K-promotion on m-packed labelings of posets
Jamie Kimble, Bruce E. Sagan, Avery St. Dizier
TL;DR
This work extends dynamical algebraic combinatorics by studying the $K$-promotion action $\partial_K$ on $m$-packed labelings of finite posets, generalizing Pechenik’s promotion from tableaux to rooted trees and beyond. It establishes existence conditions for $m$-packed labelings, provides a toggle-based description of $\partial_K$, and proves a suite of orbit-divisibility results and exact orbit structures for specific rooted-tree families (extended stars, combs, zippers, and a three-leaved tree). A central theme is relating $\partial_K$ to rowmotion via equivariant bijections, enabling transfer of structural results and homomesy phenomena; the paper also discusses cyclic sieving prospects and outlines directions for future research on other posets and CSP. Together, these results broaden the toolkit for analyzing dynamic, combinatorial actions on labelings and highlight deep connections between $K$-promotion and classical poset dynamics in broader families.
Abstract
Schutzenberger's promotion operator, pro, is a fundamental map in dynamical algebraic combinatorics.

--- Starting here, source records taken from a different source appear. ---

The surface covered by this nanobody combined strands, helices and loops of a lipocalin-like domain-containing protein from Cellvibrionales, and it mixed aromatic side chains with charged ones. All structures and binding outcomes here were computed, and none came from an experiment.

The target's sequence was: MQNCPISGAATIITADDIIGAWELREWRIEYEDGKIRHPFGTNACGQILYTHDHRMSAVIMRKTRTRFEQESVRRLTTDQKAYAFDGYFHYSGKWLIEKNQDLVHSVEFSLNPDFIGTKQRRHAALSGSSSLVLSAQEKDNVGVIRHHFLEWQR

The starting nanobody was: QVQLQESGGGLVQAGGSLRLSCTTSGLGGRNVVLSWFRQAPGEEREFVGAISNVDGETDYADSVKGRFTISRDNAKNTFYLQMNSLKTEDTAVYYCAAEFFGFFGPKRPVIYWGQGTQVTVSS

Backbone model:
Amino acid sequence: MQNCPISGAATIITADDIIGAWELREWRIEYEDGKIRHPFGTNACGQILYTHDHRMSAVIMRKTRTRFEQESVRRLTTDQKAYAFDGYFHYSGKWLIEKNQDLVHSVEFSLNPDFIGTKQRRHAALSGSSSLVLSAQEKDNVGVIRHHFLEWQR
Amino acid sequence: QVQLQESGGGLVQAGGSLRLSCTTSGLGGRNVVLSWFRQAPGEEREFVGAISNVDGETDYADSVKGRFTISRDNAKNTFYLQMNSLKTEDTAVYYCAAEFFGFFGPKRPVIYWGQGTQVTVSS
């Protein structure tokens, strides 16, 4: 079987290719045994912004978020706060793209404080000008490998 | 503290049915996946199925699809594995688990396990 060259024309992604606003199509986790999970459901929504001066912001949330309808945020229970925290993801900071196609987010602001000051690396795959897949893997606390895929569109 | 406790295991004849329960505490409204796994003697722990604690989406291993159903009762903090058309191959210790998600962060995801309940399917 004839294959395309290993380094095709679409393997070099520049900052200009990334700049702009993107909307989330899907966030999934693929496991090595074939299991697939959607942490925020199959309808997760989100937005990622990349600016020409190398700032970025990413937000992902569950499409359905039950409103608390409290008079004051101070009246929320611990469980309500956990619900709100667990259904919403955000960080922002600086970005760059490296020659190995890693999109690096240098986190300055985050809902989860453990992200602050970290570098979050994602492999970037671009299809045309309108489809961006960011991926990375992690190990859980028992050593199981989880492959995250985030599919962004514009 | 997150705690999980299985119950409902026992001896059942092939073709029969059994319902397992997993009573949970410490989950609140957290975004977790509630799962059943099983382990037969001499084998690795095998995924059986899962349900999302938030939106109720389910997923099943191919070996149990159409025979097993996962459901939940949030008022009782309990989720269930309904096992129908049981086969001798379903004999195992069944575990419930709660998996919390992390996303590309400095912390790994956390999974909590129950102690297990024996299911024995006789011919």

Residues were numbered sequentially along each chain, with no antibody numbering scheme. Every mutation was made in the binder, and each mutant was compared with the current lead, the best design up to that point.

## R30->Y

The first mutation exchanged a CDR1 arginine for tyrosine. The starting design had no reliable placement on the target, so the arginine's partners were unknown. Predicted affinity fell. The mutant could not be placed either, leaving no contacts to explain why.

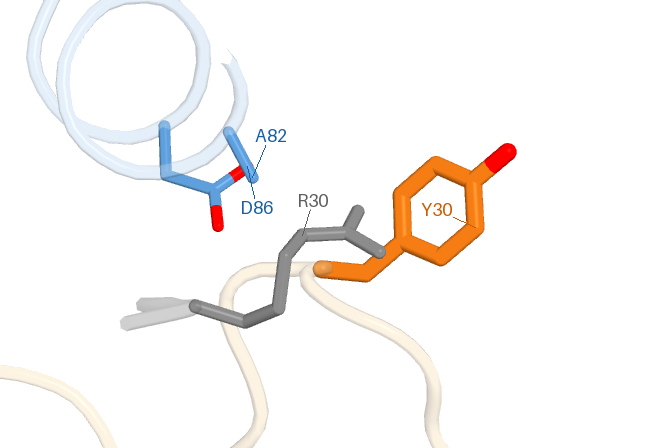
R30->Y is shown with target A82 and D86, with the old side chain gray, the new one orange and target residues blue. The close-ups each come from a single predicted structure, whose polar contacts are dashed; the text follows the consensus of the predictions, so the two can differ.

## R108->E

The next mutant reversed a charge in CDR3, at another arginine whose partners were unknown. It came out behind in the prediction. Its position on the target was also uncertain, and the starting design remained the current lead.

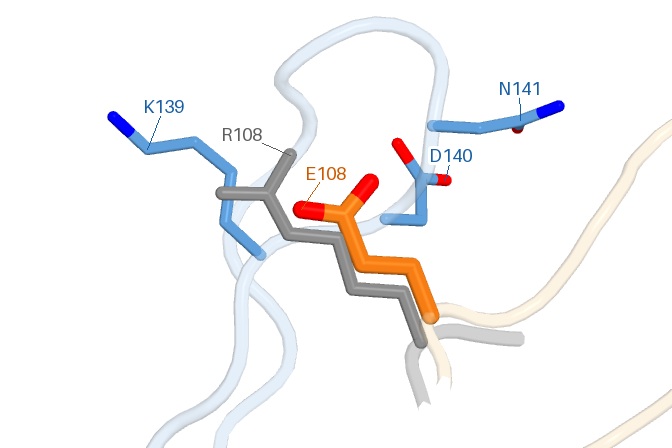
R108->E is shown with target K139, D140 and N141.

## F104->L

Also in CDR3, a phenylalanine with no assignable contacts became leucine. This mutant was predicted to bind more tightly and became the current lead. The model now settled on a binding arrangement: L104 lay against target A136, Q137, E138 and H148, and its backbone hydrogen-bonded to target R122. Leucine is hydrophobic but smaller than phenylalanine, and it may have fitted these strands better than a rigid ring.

At first, its action was mainly considered on standard Young tableaux. But pro was subsequently shown to have interesting properties when applied to natural labelings of other posets. Pechenik defined a K-theoretic version of promotion, pro_K, on m-packed labelings of tableaux. The operator pro was then extended to increasing labelings of other posets. The purpose of the current work is to show that the original action of pro_K on m-packed labelings yields interesting results when applied to partially ordered sets in general, and to rooted trees in particular. We show that under certain conditions, the sizes of the orbits and order of pro_K exhibit nice divisibility properties. We also completely determine, for certain values of m, the orbit sizes for the action on various types of rooted trees such as extended stars, combs, zippers, and a type of three-leaved tree.